[Collected data entries]
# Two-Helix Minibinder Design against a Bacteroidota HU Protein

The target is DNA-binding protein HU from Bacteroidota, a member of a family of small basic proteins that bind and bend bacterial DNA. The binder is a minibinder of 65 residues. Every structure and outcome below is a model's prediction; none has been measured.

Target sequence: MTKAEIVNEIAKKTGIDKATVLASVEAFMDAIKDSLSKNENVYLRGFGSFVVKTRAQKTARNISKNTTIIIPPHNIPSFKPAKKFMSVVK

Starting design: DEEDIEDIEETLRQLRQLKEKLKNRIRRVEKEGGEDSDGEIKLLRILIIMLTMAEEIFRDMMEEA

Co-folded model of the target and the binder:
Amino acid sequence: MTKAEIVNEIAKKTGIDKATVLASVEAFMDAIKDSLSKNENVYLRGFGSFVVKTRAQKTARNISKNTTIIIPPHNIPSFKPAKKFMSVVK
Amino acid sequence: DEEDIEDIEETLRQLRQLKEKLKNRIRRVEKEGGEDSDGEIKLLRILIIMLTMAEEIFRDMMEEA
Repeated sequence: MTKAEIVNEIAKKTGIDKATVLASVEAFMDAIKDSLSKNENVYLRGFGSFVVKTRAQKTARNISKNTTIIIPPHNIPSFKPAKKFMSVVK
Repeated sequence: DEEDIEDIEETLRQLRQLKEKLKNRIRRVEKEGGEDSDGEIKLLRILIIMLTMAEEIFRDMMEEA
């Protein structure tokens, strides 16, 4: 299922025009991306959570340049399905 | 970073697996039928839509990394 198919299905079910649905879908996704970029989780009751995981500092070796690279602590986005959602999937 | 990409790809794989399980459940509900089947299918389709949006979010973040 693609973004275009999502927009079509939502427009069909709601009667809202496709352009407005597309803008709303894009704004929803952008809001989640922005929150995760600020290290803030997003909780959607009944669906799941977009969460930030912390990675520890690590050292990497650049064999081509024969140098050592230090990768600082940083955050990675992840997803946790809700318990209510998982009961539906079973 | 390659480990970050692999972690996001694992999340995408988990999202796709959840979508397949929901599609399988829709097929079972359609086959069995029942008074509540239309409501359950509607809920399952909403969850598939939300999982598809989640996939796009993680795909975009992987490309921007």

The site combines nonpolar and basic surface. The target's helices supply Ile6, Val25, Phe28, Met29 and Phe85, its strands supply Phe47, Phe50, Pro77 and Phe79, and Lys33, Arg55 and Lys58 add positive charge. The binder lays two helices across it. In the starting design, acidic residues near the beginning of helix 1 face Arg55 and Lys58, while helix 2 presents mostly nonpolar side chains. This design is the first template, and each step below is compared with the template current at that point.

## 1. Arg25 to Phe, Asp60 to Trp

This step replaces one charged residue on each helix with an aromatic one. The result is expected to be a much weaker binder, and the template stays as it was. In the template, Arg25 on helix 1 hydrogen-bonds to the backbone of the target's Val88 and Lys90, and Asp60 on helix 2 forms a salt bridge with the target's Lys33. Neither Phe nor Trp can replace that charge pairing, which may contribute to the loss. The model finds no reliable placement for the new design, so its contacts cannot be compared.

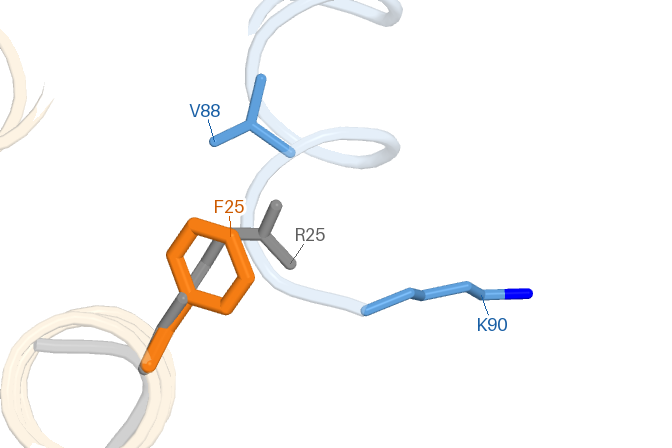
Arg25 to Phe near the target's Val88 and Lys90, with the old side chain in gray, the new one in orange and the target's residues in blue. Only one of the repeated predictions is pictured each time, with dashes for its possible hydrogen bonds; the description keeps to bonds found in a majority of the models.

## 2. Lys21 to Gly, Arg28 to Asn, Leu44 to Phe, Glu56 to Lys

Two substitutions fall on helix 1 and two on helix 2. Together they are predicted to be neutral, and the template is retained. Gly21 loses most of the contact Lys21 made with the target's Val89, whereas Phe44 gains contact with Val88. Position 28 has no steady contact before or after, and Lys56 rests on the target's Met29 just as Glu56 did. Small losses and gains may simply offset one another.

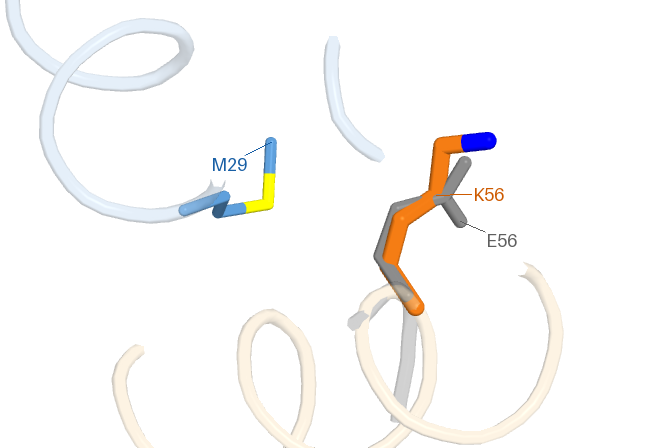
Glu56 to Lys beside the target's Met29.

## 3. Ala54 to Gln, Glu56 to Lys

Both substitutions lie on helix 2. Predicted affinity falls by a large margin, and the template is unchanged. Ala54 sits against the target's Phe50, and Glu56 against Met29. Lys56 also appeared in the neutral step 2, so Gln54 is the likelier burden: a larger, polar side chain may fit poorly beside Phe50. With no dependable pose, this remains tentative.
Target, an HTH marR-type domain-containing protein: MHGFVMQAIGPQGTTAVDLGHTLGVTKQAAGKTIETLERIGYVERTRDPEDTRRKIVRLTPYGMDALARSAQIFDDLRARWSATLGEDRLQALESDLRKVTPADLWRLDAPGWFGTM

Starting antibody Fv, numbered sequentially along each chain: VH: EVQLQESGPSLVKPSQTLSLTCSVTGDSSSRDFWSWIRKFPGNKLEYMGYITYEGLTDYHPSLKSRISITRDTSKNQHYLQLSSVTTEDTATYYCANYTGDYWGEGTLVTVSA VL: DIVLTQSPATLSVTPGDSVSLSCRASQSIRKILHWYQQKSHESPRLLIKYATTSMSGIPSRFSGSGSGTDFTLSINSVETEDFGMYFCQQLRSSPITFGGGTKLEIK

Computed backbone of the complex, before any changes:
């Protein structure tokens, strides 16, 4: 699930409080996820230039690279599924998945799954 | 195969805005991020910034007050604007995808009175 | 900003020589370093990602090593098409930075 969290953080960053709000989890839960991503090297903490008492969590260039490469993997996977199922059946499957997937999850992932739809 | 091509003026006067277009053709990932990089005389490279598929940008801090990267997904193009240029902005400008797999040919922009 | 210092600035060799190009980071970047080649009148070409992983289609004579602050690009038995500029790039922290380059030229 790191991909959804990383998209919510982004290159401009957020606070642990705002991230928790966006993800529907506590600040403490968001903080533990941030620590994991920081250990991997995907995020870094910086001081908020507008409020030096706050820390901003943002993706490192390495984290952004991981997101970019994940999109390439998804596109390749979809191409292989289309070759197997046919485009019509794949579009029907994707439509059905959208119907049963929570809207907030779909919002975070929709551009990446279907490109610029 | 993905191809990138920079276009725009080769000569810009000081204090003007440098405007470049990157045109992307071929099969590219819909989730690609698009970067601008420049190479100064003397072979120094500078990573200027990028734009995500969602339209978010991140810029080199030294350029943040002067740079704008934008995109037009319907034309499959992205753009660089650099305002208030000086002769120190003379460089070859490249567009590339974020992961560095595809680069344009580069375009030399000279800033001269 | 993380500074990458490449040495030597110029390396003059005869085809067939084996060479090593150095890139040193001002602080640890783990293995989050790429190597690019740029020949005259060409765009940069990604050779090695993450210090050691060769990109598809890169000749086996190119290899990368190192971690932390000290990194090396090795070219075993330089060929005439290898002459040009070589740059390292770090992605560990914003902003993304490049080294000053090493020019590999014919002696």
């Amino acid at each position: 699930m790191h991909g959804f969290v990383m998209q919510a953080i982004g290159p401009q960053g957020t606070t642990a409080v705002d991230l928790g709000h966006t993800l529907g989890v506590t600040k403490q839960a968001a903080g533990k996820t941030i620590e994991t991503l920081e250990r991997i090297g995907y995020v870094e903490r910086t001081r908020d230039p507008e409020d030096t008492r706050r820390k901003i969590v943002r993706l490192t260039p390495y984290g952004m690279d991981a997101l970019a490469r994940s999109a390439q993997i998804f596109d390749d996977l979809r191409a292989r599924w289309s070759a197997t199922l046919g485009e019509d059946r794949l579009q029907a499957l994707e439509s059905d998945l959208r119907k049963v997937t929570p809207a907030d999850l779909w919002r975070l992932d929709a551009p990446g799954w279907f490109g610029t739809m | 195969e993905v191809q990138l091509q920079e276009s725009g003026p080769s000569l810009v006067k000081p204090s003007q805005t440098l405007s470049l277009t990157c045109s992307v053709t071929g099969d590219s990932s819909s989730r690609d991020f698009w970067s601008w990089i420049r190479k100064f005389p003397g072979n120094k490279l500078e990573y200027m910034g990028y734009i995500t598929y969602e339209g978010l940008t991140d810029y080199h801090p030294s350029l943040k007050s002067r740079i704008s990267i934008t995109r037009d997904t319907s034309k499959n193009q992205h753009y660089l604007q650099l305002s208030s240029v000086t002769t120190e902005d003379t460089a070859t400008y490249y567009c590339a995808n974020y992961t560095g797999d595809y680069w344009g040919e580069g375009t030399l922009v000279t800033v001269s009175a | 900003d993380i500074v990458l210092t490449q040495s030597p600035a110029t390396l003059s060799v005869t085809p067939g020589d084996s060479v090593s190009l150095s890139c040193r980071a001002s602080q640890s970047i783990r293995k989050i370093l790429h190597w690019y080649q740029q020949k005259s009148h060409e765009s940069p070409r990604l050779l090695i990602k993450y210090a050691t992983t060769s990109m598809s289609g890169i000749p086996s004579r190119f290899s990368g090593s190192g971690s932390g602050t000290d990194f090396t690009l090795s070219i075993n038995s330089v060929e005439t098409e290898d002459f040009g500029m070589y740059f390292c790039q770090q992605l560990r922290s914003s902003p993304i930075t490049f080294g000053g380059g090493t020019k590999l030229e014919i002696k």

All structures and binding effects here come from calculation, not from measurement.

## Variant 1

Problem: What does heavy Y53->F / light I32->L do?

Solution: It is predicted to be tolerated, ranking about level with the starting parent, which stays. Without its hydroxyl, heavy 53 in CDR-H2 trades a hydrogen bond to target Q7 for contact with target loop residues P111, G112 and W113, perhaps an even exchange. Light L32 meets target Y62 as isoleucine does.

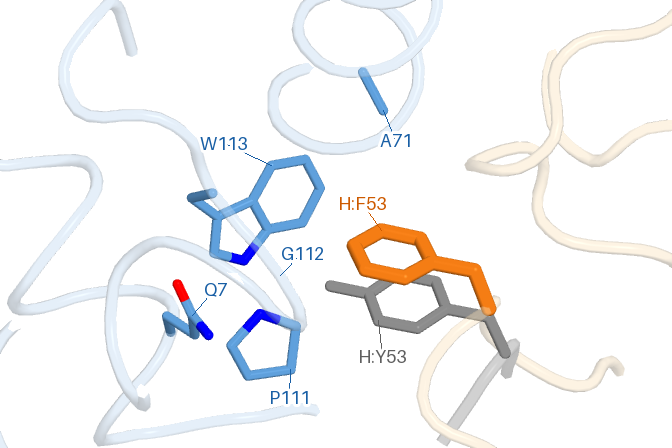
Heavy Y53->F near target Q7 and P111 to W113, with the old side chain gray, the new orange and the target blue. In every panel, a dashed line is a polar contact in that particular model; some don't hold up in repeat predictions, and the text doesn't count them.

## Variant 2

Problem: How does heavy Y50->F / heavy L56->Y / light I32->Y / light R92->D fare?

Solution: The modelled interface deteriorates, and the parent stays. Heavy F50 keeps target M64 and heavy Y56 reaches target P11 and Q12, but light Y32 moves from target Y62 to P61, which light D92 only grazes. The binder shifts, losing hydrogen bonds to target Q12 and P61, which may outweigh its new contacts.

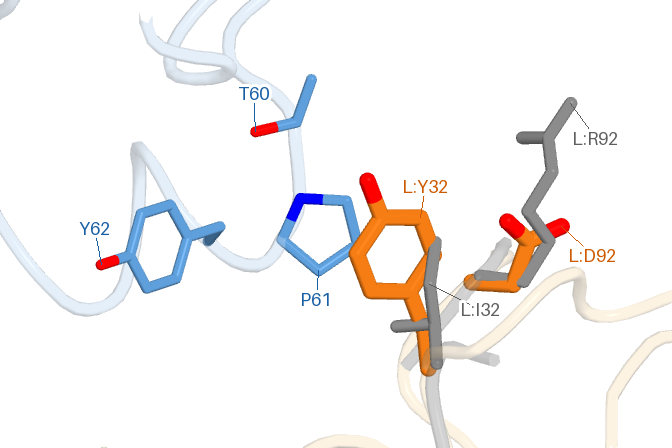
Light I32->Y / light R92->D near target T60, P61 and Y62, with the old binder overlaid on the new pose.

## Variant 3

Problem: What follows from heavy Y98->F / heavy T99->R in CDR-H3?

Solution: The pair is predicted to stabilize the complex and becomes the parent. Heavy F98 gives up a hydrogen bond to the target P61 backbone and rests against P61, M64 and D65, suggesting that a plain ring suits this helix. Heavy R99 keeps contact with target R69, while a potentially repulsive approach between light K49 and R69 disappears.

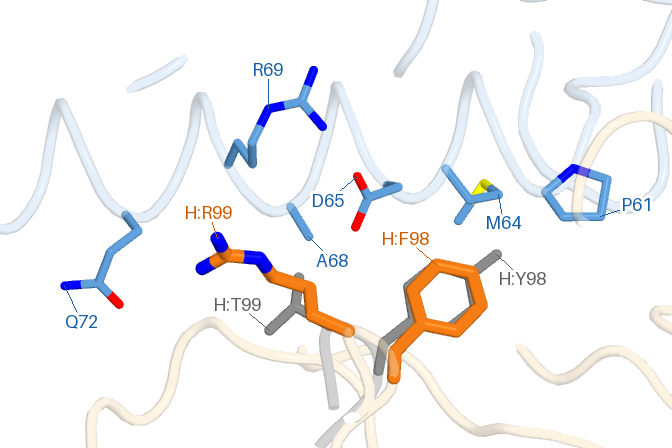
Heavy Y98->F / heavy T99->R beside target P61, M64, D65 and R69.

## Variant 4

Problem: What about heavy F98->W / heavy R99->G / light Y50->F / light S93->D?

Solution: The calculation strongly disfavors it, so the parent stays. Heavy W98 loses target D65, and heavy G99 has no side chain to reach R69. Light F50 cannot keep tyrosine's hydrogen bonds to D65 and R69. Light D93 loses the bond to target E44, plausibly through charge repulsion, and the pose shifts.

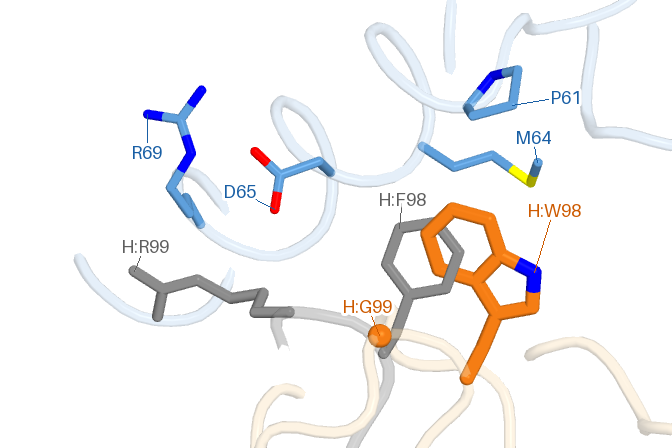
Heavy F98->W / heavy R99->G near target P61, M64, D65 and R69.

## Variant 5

Task description
Copy out only the lines beginning at the line with "## Variant 4" and ending at the last line of the entries. Keep them exact; drop pictures.

Task answer
## Variant 4

Problem: What about heavy F98->W / heavy R99->G / light Y50->F / light S93->D?

Solution: The calculation strongly disfavors it, so the parent stays. Heavy W98 loses target D65, and heavy G99 has no side chain to reach R69. Light F50 cannot keep tyrosine's hydrogen bonds to D65 and R69. Light D93 loses the bond to target E44, plausibly through charge repulsion, and the pose shifts.

Heavy F98->W / heavy R99->G near target P61, M64, D65 and R69.

## Variant 5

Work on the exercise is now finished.